The initiator preparation was the same as in example 1, adding 4500g of cyclohexane/n-hexane mixed solvent, 1.35g of 2, 2-bis (2-tetrahydrofuryl) propane and tetrahydrofurfuryl alcohol ethyl ether preparation (prepared at a mass ratio of 1: 2) into a 10L reaction kettle, stirring (150r/min) sufficiently and uniformly until the temperature reached 40-45 ℃, adding 32g of the prepared bi/multifunctional chain extension initiator, stirring uniformly, adding 312.5g of butadiene, controlling the temperature peak at 95-105 ℃ until the temperature does not rise for about 3min, adding 1.5g of ethylene oxide for reaction for 15min, adding 1g of water for hydrolysis reaction for 10min, introducing 20min of carbon dioxide into the liquid hydroxyl-terminated polybutadiene glue solution, and then adding tetra [ beta- (3, 5-di-tert-butyl-4-hydroxyphenyl) propionic acid.]A combined antioxidant of pentaerythritol ester and tris (2, 4-di-tert-butylphenyl) phosphite, the amount of the antioxidant added being 1.3phr, wherein tetrakis [ beta- (3, 5-bis-tert-butylphenyl) phosphiteTert-butyl-4-hydroxyphenyl) propionic acid]Adding pentaerythritol ester and tris (2, 4-di-tert-butylphenyl) phosphite in a ratio of 1:1, and then vacuumizing to remove cyclohexane solvent to obtain pure liquid hydroxyl-terminated polybutadiene. GPC characterized by a number average molecular weight of 12155g/mol, a molecular weight distribution of 1.04¹H NMR and¹³the product was characterized by C NMR, and from the results, it was found that the microstructure was 10.5%, 17.0%, 72.5% in cis-1, 4 structure, trans-1, 4 structure, and 1, 2-vinyl group, respectively, and the hydroxyl functionality was 2.6.

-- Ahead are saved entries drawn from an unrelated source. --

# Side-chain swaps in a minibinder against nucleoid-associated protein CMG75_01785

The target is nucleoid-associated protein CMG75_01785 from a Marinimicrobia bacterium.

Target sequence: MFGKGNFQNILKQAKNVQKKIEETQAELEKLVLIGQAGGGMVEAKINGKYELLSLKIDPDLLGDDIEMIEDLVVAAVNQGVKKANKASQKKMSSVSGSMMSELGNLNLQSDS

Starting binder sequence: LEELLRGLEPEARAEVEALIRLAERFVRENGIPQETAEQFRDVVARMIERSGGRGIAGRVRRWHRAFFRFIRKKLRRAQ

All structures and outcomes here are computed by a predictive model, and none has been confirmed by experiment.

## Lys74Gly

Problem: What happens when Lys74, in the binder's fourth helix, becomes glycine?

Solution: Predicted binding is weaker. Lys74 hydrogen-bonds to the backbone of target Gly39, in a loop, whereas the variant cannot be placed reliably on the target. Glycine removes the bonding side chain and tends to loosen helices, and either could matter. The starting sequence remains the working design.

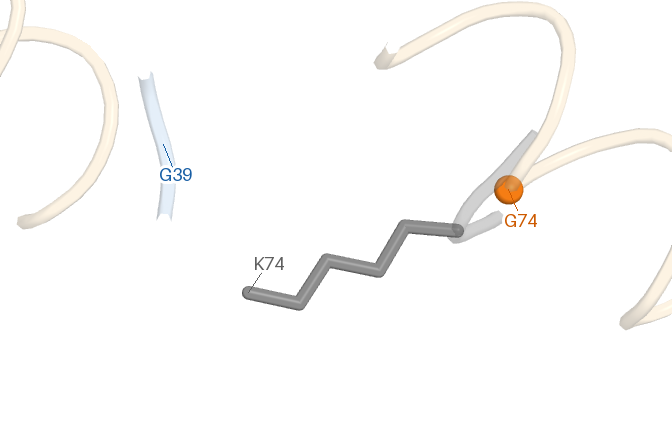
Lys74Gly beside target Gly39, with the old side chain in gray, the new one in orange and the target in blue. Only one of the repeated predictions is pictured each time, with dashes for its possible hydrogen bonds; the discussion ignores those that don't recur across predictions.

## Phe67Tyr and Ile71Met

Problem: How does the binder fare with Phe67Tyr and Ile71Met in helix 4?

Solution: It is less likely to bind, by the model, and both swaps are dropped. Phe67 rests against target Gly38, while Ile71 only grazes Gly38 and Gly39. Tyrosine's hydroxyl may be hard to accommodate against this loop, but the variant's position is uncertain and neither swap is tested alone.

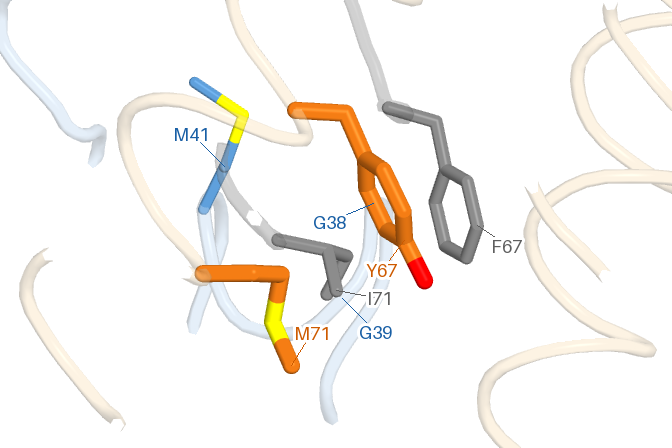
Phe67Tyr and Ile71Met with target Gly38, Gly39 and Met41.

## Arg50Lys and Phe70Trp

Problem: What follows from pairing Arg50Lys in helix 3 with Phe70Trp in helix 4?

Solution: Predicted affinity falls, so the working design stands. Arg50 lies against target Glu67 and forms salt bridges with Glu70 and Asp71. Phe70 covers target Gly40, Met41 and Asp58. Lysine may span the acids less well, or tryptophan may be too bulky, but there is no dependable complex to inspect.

The applicants state that the present invention is illustrated by the above examples for the preparation of the low cis, high ethylene-based hydroxyl polybutadiene rubber of the present invention, but the present invention is not limited to the above examples, i.e., it is not meant to be construed as being limited thereto. It should be understood by those skilled in the art that any modification of the present invention, equivalent substitutions of the raw materials of the product of the present invention, addition of auxiliary components, selection of specific modes, etc., are within the scope and disclosure of the present invention.